:: ACTIVITY ::
Below are entries to examine: work out how many lines contain the word "stays", and give only that number.

=== DATA EXTRACTS ===

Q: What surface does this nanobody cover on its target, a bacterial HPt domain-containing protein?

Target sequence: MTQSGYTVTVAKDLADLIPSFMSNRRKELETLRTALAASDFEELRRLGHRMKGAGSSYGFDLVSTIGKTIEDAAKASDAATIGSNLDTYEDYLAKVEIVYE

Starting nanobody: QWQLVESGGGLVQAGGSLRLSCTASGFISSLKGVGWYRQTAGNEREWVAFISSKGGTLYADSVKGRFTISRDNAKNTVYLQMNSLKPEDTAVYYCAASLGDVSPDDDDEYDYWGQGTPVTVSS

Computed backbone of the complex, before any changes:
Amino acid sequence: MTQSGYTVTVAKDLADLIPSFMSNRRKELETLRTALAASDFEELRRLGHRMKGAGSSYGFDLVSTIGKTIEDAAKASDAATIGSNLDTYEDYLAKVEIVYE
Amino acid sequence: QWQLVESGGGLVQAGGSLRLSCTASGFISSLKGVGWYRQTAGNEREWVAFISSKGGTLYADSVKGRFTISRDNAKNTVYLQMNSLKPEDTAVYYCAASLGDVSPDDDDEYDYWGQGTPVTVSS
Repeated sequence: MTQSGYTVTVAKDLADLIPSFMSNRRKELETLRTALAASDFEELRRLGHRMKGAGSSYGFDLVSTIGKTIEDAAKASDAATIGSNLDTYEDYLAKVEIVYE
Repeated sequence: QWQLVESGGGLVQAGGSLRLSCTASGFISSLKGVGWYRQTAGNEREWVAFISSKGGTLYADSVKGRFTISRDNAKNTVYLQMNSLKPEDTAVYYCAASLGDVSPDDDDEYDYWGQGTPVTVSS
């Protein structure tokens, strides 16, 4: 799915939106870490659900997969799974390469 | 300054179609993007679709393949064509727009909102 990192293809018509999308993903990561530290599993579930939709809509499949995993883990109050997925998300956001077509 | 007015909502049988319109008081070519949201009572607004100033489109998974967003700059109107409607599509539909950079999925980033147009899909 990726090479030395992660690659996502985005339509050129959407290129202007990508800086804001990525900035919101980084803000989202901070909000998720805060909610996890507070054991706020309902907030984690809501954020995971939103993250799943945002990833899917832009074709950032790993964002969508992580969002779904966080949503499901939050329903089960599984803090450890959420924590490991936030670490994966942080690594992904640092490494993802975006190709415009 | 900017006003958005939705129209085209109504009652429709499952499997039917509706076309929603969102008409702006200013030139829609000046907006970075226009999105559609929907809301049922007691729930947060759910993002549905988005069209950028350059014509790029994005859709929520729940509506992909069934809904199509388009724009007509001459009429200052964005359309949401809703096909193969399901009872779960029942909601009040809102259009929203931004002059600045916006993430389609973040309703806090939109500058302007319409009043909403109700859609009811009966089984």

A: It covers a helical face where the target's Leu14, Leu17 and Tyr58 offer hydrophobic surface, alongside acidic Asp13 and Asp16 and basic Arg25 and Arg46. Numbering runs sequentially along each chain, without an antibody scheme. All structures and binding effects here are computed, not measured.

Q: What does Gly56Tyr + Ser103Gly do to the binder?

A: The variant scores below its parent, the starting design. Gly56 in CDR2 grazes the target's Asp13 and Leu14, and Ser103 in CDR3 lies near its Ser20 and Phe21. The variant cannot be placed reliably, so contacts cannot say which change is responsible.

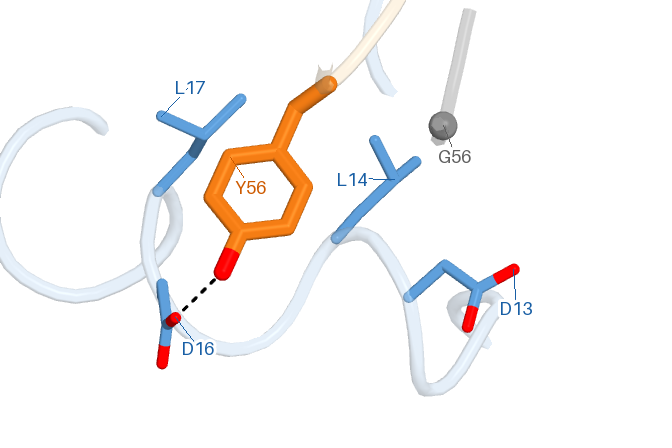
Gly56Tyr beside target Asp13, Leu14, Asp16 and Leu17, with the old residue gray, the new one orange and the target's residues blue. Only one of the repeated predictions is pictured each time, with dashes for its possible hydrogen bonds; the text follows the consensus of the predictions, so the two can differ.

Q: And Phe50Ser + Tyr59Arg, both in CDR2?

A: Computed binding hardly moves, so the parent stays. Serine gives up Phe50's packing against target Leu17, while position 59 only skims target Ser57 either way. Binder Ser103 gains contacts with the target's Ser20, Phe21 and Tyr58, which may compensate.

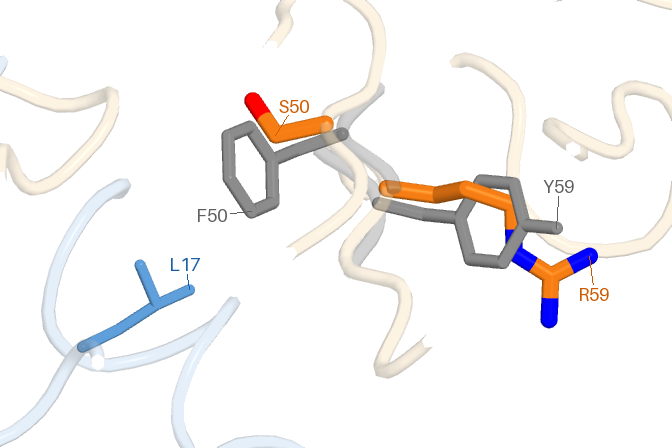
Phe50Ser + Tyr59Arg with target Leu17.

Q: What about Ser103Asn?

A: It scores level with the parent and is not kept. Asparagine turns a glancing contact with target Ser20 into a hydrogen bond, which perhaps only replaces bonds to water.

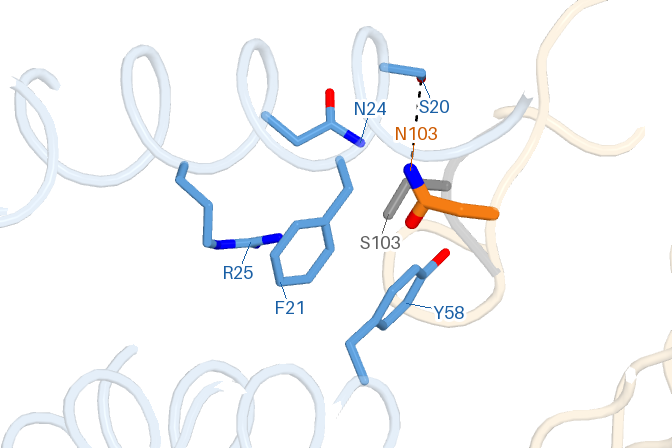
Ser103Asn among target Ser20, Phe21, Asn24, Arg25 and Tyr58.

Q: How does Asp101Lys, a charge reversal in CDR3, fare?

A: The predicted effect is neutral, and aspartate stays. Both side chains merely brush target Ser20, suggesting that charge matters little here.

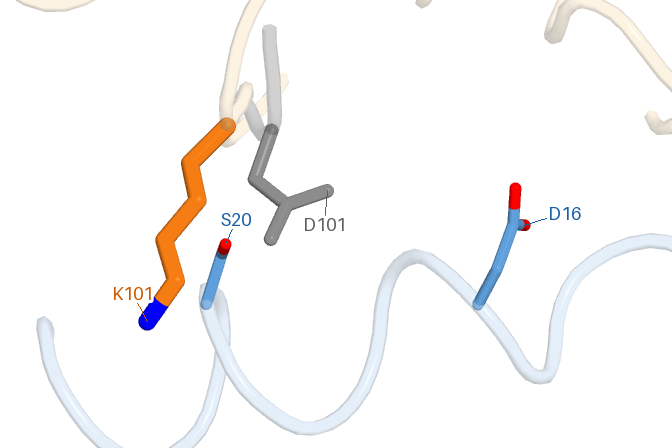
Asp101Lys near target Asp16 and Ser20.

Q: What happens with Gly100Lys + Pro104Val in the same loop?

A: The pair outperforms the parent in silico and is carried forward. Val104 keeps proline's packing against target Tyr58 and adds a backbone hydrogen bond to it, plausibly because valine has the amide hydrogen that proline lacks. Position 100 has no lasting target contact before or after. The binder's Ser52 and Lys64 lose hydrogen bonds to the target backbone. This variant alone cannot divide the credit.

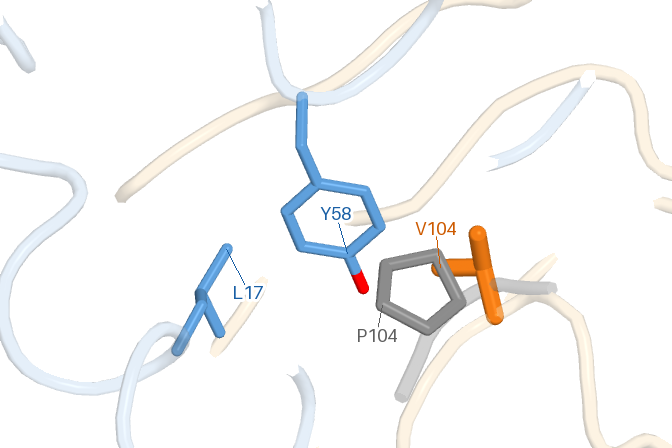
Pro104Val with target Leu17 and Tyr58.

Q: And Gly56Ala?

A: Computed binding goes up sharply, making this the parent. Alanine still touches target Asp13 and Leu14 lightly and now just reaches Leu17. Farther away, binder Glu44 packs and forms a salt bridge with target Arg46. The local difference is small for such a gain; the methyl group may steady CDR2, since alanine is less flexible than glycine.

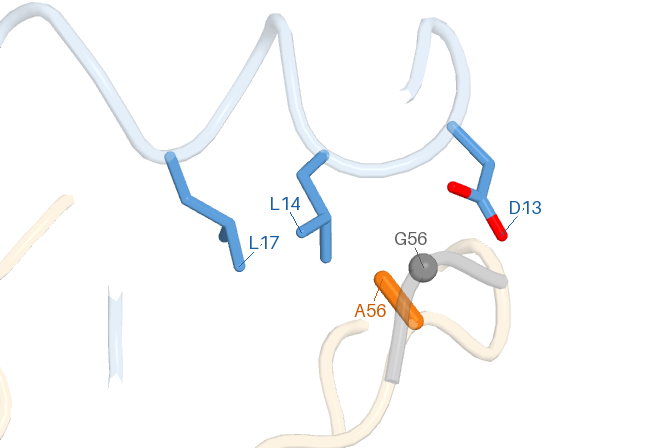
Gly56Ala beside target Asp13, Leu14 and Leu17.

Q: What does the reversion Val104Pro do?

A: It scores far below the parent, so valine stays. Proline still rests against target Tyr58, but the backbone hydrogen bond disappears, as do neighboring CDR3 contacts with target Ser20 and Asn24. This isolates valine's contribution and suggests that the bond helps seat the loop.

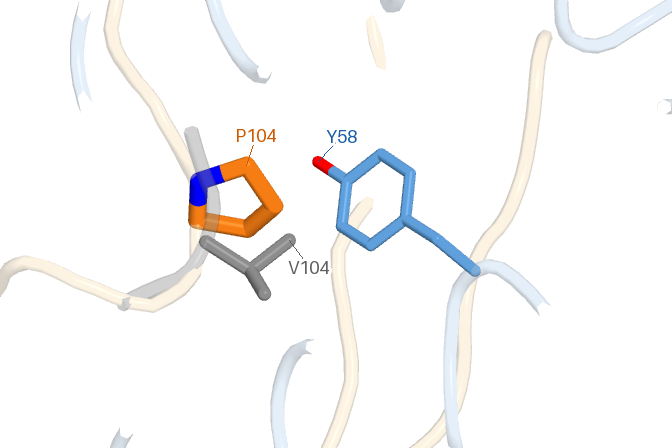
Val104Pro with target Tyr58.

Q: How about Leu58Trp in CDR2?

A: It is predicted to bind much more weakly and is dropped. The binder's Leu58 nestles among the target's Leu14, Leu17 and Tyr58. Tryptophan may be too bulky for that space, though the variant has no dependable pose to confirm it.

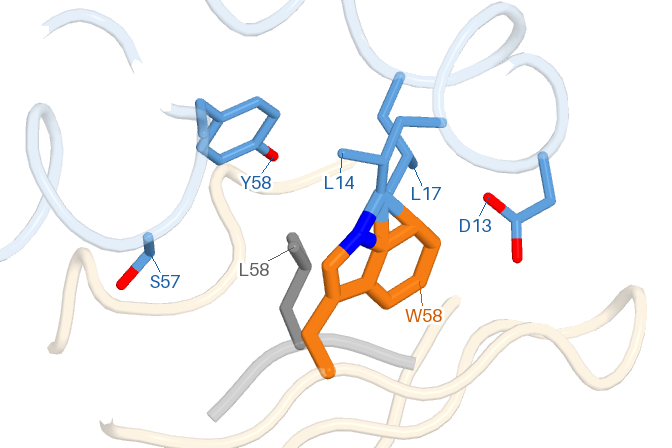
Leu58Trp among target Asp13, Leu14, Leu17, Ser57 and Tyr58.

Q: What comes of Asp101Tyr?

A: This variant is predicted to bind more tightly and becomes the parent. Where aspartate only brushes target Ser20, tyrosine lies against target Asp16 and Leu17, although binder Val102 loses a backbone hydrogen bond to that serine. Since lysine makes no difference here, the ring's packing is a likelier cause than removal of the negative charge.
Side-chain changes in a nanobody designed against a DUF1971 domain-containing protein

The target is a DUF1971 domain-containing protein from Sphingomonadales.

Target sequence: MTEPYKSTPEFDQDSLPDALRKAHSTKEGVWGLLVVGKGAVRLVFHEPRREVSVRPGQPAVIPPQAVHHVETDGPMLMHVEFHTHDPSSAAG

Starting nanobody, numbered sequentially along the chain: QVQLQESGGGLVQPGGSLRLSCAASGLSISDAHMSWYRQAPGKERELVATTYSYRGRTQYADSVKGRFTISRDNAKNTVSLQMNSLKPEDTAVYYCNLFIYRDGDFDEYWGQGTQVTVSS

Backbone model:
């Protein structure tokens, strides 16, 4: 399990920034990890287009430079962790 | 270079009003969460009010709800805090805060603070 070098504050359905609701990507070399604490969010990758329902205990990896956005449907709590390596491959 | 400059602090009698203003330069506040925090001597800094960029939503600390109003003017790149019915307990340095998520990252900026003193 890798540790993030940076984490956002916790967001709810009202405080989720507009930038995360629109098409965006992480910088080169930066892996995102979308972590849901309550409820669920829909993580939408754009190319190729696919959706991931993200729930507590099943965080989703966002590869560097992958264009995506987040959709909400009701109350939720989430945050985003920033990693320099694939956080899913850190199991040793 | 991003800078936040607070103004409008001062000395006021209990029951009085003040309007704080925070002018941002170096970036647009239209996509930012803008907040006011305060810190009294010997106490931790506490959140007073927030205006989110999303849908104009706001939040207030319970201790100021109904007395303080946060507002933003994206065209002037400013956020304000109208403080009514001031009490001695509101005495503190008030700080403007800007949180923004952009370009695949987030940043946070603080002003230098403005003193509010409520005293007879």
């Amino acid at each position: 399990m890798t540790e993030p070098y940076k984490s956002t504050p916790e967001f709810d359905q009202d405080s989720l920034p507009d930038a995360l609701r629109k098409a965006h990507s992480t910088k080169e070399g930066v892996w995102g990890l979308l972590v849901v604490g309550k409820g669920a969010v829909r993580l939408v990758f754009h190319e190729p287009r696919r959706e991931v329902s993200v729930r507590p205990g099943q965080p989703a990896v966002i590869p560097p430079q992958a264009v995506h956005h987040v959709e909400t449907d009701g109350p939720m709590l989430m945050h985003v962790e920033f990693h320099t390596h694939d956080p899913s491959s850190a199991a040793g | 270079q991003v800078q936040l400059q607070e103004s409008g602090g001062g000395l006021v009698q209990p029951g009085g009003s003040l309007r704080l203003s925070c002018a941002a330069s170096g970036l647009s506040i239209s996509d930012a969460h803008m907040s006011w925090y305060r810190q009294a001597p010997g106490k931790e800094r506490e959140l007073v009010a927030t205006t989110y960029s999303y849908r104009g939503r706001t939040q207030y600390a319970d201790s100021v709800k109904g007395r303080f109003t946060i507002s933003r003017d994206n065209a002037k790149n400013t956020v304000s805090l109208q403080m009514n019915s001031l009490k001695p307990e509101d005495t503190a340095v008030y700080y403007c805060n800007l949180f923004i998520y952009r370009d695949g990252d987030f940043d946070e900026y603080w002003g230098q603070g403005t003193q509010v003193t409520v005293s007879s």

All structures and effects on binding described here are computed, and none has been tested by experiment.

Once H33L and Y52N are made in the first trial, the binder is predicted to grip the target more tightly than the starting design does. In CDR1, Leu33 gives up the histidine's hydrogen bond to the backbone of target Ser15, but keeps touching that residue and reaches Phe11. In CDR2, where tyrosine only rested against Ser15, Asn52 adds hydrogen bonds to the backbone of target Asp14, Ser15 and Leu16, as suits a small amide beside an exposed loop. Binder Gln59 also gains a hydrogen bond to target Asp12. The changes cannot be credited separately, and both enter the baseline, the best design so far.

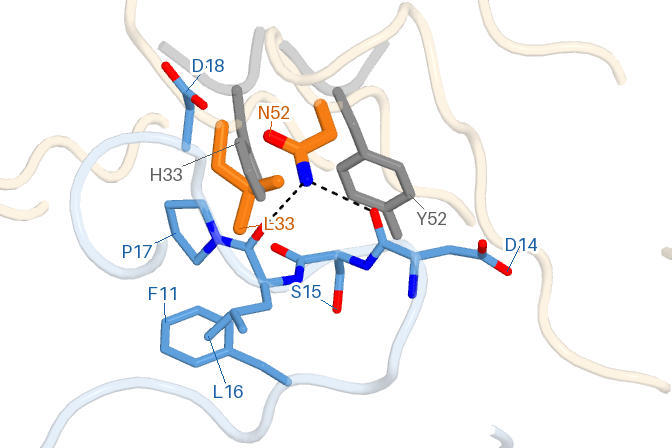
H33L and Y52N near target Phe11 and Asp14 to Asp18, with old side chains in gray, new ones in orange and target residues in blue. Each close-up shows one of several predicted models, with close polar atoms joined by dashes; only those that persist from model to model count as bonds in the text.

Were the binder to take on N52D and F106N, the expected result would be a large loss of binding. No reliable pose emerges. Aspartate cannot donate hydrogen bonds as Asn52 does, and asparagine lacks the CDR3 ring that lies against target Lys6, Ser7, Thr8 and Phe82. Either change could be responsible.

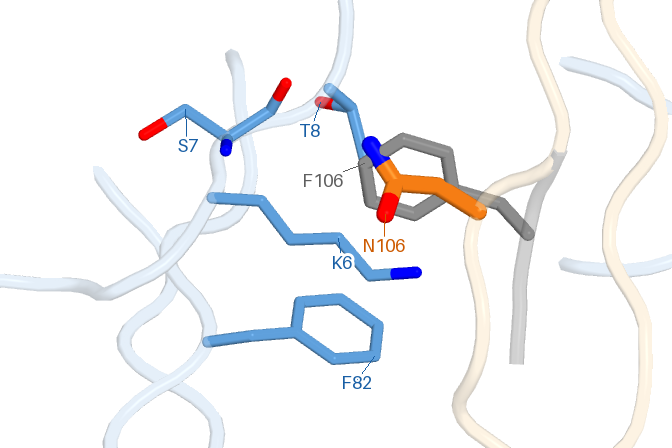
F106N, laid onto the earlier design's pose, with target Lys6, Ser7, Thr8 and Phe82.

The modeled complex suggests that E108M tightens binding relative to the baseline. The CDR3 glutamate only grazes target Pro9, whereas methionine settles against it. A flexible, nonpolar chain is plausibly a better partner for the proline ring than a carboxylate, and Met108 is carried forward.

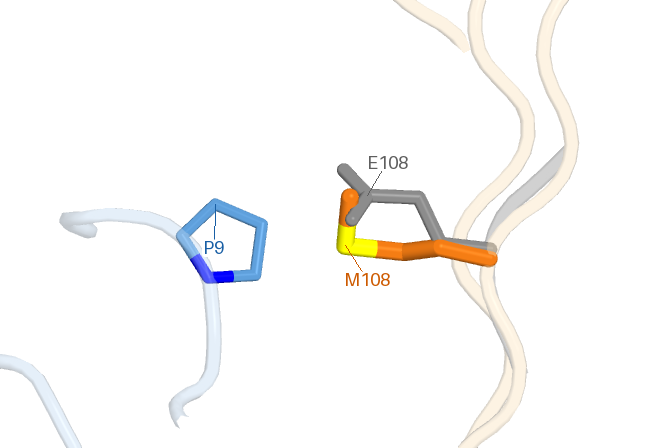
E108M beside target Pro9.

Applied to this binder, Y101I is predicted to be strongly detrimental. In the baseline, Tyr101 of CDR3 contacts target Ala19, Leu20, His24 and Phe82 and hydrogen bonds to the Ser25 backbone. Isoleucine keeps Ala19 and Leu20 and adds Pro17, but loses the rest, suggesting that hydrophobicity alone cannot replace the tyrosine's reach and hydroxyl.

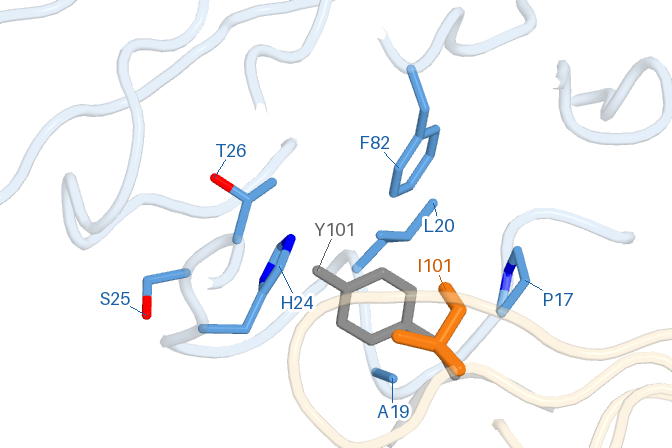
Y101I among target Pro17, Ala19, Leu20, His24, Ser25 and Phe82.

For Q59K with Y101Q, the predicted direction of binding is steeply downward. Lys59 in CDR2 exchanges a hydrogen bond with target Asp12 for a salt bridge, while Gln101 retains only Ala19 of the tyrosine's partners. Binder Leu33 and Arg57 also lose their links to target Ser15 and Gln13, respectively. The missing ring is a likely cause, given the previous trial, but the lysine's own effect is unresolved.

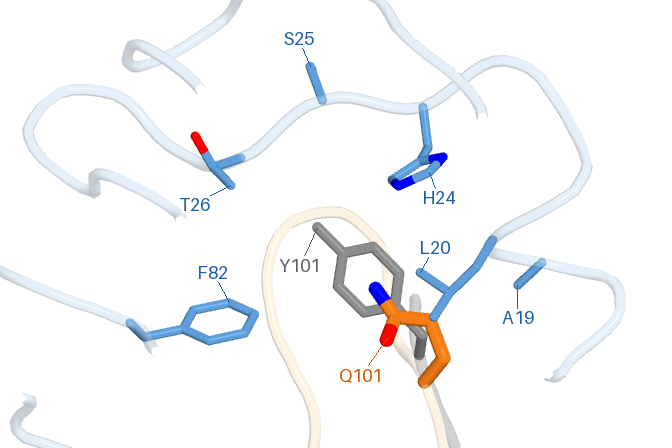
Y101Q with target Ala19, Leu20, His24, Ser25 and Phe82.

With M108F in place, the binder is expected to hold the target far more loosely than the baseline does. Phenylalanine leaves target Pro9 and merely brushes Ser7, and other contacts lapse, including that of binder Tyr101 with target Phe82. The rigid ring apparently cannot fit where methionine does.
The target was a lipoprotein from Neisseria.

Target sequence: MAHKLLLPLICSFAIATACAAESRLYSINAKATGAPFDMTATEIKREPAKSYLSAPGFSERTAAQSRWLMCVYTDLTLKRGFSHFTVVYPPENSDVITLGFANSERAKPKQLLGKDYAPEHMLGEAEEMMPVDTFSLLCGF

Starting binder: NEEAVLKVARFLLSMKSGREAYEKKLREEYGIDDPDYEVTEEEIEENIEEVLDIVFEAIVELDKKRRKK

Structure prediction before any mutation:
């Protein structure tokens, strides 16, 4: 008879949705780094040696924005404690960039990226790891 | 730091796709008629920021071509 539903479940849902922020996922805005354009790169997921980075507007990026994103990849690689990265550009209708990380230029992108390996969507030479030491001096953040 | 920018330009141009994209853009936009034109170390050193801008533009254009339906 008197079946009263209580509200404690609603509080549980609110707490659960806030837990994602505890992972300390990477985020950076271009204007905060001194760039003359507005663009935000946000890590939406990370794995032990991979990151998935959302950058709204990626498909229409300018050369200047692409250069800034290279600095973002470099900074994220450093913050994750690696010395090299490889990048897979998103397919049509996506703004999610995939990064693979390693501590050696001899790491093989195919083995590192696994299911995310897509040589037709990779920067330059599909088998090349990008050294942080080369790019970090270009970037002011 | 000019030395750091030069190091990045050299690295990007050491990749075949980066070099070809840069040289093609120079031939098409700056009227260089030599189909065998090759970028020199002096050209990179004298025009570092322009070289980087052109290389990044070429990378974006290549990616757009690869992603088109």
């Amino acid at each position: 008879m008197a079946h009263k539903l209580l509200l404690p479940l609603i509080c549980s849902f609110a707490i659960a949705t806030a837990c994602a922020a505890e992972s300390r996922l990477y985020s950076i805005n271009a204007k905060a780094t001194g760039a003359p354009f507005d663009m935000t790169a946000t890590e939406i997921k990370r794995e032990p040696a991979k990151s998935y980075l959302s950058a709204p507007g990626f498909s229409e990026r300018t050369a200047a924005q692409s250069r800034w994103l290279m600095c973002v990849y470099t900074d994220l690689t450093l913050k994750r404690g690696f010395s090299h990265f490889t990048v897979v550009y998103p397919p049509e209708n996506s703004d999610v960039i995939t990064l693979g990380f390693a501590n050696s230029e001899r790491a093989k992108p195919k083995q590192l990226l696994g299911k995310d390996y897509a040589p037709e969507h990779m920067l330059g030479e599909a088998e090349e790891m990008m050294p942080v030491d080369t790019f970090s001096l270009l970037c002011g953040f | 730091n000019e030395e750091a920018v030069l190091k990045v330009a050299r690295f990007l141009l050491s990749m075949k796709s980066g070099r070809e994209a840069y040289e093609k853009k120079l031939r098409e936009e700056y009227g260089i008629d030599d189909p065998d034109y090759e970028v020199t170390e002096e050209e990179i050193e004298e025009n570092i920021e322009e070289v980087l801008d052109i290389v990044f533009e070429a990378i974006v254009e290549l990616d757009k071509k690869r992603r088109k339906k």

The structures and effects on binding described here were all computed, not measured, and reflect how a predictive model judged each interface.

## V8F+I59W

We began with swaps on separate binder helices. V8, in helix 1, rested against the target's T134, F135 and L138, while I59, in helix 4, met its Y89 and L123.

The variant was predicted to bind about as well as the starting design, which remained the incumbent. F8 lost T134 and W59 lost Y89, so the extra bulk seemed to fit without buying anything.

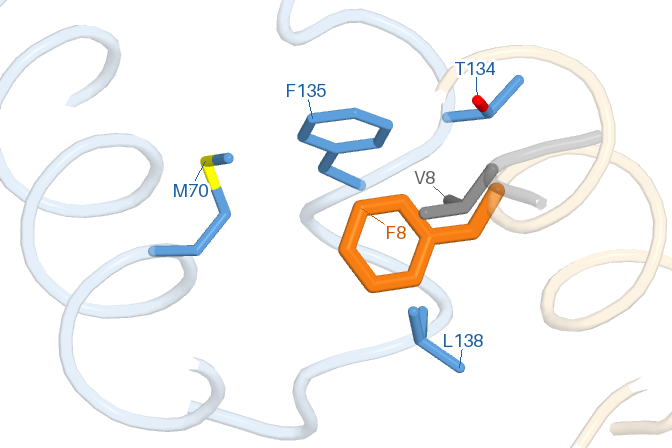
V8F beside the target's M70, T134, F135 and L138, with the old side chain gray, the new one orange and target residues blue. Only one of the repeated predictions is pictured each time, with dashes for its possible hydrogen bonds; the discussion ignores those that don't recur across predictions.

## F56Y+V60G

===

:: WRITTEN ANSWER ::
3